[Problem to solve] From the line containing "K49→Q, with no" to the end of the records below, output each line exactly; include both ends and nothing else.

Entries supplied below:

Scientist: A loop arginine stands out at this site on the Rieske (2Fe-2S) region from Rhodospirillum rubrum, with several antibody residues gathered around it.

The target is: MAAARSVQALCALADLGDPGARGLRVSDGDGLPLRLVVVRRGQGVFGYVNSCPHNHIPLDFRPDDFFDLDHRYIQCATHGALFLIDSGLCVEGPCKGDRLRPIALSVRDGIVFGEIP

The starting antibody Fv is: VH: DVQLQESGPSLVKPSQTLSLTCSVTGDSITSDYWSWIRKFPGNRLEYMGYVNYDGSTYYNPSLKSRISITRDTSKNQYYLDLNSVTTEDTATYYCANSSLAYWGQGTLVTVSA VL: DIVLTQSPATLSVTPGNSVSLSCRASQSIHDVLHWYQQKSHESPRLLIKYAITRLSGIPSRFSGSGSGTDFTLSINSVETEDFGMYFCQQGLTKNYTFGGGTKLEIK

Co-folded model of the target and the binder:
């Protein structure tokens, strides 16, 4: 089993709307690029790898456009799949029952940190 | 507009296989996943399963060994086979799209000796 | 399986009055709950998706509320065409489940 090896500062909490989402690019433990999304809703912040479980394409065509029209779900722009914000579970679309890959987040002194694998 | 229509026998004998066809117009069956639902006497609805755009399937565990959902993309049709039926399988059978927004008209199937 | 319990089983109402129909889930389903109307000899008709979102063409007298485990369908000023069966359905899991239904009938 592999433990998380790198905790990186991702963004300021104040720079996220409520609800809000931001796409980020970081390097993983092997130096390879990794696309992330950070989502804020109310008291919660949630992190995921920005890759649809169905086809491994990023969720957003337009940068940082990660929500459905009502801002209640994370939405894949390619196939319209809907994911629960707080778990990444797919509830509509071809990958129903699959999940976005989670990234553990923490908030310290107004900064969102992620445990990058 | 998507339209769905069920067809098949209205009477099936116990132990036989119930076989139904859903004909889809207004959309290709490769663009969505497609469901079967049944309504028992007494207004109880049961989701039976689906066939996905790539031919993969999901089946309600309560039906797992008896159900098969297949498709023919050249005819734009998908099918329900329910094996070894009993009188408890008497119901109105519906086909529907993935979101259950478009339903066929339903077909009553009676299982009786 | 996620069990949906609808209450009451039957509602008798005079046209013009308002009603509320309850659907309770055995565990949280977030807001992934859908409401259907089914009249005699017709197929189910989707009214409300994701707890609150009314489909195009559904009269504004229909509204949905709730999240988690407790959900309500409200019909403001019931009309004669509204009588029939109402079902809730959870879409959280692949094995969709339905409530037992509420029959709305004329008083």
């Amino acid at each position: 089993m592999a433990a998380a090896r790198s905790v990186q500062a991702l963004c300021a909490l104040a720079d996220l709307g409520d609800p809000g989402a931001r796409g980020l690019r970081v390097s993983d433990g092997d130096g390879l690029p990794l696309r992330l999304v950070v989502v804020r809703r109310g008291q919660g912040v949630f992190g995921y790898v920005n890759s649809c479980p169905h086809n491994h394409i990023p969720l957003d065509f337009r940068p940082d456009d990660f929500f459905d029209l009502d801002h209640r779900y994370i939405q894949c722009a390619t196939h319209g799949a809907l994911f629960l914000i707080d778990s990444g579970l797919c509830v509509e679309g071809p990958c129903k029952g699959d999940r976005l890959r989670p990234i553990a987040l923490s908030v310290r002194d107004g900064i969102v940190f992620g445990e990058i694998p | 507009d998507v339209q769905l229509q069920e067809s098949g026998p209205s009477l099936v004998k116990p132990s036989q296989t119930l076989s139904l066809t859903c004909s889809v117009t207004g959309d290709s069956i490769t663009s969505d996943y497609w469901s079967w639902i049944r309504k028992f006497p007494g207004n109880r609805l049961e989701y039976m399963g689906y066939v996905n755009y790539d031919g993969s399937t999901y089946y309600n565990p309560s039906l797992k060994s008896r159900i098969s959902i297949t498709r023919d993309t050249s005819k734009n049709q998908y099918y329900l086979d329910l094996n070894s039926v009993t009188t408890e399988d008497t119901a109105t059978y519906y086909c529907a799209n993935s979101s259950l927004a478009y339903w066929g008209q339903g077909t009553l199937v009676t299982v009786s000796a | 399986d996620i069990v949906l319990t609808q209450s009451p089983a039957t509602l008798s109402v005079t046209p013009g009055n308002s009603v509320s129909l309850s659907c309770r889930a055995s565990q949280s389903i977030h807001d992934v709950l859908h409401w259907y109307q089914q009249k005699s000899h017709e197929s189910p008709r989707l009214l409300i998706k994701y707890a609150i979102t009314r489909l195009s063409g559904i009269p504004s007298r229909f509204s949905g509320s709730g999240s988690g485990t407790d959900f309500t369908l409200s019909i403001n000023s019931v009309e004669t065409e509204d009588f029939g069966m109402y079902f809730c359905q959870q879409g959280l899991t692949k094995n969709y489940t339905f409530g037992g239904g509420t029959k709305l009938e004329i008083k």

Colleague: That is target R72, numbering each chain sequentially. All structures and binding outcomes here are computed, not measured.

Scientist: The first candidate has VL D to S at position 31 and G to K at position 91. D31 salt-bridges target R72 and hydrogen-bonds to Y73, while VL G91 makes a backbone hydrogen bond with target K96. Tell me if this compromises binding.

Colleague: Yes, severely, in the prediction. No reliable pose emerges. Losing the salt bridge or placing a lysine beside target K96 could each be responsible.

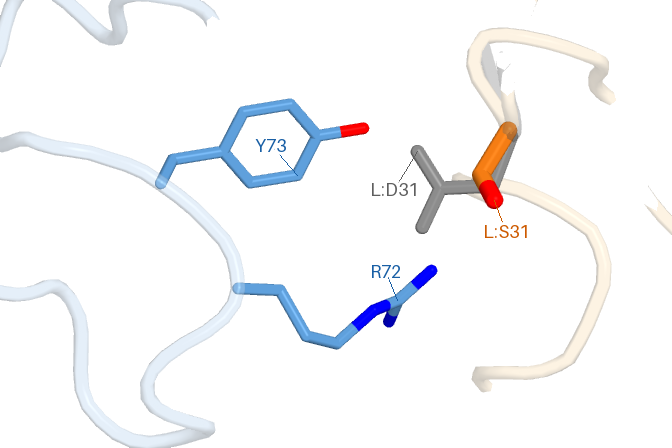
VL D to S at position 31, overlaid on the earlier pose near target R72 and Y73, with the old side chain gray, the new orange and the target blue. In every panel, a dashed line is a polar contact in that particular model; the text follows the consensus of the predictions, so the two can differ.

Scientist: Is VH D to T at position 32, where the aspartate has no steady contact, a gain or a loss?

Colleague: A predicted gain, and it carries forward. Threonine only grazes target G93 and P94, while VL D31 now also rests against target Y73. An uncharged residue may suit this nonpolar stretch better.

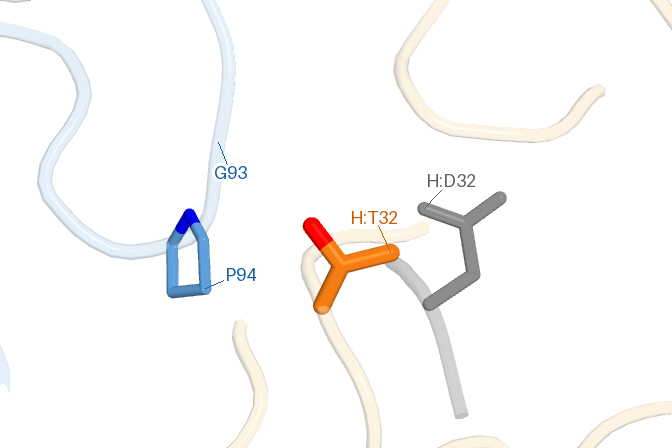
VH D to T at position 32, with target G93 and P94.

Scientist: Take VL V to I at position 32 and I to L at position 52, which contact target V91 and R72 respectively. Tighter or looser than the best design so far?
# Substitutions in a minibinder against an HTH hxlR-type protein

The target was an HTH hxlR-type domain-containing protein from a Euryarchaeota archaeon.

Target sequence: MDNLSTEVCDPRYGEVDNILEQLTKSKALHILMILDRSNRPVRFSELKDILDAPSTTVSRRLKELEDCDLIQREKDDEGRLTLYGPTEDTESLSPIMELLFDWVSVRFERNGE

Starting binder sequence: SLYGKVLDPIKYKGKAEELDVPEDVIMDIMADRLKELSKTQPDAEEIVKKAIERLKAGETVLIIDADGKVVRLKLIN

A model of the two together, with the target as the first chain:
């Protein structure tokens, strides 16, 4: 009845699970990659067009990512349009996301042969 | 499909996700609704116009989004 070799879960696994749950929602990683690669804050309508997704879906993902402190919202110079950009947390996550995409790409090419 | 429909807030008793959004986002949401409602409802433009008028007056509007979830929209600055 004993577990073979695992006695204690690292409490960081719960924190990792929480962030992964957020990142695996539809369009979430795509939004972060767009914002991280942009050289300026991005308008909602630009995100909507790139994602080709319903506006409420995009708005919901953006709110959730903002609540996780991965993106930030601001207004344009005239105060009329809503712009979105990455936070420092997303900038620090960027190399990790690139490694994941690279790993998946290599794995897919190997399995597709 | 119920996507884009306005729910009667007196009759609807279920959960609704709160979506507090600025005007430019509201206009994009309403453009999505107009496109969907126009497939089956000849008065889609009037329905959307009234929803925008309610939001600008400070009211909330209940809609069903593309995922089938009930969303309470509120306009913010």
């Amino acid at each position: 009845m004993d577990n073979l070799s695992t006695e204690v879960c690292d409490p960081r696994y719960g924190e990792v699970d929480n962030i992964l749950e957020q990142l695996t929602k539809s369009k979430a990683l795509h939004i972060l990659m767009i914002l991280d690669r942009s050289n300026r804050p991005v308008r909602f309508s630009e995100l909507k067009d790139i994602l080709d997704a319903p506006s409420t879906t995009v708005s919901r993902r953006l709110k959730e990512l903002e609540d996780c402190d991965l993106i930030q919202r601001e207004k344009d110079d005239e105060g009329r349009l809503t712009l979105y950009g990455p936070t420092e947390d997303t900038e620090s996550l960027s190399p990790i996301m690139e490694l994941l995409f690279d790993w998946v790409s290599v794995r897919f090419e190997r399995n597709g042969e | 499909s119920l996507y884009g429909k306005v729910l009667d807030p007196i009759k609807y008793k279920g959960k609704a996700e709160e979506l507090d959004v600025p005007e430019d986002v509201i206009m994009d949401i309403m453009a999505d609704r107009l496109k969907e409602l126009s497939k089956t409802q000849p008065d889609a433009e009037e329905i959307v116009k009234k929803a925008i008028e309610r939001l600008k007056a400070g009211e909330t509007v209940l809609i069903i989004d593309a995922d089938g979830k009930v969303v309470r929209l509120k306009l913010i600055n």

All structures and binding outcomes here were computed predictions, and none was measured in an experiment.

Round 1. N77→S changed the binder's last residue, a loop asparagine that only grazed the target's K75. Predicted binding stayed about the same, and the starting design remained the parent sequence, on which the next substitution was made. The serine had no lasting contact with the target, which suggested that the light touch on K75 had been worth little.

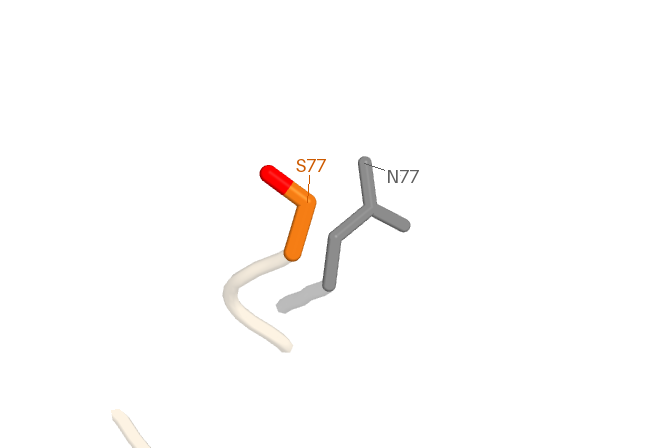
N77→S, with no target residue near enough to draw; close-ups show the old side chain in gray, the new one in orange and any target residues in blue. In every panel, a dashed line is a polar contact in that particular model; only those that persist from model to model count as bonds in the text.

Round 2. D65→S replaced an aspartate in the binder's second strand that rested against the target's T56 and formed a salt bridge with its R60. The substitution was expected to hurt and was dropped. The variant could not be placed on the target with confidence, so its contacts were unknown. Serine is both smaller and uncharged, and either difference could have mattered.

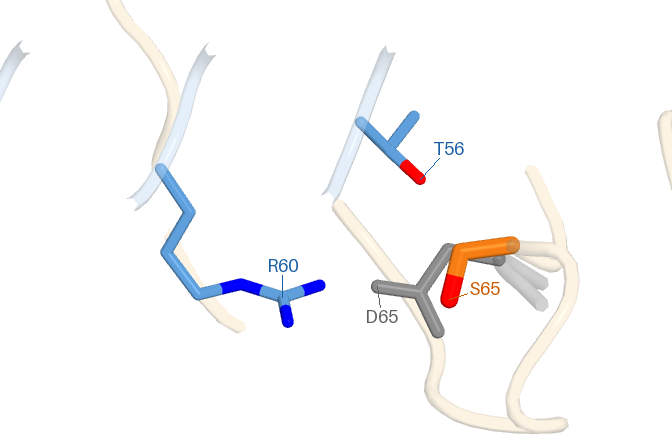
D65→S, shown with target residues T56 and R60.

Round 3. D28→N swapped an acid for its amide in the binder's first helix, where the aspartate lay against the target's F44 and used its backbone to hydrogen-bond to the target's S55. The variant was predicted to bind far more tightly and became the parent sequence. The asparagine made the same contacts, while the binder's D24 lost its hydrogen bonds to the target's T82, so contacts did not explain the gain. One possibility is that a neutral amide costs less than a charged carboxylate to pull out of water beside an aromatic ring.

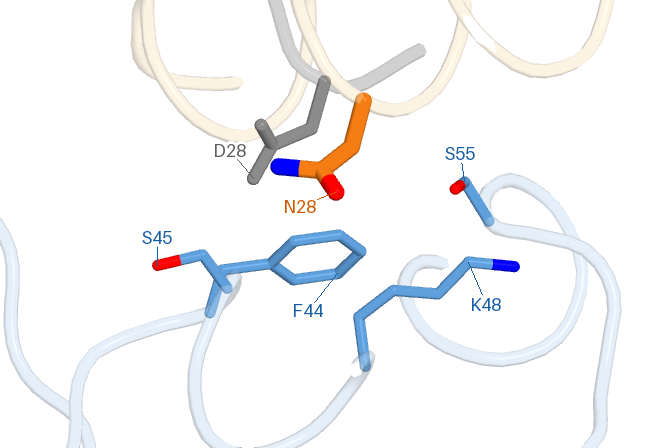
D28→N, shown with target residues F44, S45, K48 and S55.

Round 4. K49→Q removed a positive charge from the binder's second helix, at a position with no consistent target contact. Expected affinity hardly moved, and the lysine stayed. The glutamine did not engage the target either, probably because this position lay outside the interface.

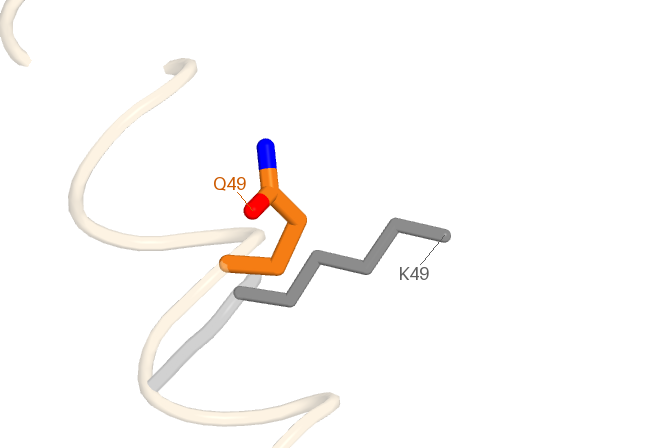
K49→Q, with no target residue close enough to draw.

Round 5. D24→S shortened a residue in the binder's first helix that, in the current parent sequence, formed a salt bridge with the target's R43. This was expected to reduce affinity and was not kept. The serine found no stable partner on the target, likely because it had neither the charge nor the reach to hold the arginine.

End of Entries supplied.

[Result of the exercise]
K49→Q, with no target residue close enough to draw.

Round 5. D24→S shortened a residue in the binder's first helix that, in the current parent sequence, formed a salt bridge with the target's R43. This was expected to reduce affinity and was not kept. The serine found no stable partner on the target, likely because it had neither the charge nor the reach to hold the arginine.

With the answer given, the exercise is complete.